Dataset records →
-=-=-

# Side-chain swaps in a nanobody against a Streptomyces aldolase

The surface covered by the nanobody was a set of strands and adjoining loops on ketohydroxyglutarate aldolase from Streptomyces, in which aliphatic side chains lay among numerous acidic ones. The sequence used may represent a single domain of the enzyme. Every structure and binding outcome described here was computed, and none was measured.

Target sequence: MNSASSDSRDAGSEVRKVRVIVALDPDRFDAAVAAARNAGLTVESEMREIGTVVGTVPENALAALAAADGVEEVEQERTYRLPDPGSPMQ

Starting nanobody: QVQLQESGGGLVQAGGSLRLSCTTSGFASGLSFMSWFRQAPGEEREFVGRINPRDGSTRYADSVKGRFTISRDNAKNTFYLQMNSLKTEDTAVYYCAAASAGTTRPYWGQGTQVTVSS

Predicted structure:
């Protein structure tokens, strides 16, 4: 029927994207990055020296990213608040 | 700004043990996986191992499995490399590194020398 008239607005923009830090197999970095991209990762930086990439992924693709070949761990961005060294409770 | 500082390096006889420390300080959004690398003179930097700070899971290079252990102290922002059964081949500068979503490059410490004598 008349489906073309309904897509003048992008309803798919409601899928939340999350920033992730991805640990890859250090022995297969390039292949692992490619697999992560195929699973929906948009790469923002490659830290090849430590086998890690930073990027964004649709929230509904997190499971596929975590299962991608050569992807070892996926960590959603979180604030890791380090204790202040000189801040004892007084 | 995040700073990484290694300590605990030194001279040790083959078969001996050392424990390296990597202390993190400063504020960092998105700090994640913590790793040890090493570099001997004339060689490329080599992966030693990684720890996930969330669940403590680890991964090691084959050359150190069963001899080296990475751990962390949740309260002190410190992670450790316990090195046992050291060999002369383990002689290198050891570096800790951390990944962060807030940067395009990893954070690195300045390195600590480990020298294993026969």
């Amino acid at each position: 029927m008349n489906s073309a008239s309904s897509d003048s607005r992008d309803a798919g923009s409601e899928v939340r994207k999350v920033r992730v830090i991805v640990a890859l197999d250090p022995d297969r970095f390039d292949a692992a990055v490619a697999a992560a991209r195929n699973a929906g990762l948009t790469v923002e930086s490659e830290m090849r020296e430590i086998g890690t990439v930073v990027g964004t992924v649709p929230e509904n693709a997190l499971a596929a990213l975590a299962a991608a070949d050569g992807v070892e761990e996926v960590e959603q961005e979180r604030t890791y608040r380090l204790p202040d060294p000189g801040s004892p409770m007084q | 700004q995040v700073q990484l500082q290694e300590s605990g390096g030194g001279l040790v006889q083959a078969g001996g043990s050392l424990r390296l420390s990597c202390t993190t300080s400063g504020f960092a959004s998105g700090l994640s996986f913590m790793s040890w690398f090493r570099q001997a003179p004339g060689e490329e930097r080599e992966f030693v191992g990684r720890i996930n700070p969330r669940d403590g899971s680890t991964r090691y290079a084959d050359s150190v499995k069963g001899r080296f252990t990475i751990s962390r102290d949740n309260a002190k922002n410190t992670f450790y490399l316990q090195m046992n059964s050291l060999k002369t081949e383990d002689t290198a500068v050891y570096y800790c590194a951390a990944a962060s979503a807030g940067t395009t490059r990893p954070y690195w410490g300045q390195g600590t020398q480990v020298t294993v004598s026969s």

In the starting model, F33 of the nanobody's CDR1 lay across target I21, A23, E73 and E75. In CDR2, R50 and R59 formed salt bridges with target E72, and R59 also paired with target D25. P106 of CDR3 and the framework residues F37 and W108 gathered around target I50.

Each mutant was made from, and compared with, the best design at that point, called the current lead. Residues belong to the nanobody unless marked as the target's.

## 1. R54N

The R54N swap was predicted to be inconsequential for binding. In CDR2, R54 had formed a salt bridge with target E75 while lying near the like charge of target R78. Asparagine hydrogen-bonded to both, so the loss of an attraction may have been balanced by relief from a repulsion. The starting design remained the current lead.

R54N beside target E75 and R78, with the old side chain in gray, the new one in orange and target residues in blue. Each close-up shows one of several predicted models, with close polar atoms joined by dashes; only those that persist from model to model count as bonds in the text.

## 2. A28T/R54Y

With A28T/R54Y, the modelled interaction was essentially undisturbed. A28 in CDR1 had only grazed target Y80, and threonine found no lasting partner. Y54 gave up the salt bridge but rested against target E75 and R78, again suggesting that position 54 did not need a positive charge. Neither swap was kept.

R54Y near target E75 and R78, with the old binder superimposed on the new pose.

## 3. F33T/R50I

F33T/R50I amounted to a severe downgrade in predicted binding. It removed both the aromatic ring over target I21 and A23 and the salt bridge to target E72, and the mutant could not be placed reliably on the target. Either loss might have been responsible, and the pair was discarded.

-=-=-

Find "Each mutant was" in the entries above and copy that whole line exactly, then each line after it through the line that contains "R54N beside target".

Each mutant was made from, and compared with, the best design at that point, called the current lead. Residues belong to the nanobody unless marked as the target's.

## 1. R54N

The R54N swap was predicted to be inconsequential for binding. In CDR2, R54 had formed a salt bridge with target E75 while lying near the like charge of target R78. Asparagine hydrogen-bonded to both, so the loss of an attraction may have been balanced by relief from a repulsion. The starting design remained the current lead.

R54N beside target E75 and R78, with the old side chain in gray, the new one in orange and target residues in blue. Each close-up shows one of several predicted models, with close polar atoms joined by dashes; only those that persist from model to model count as bonds in the text.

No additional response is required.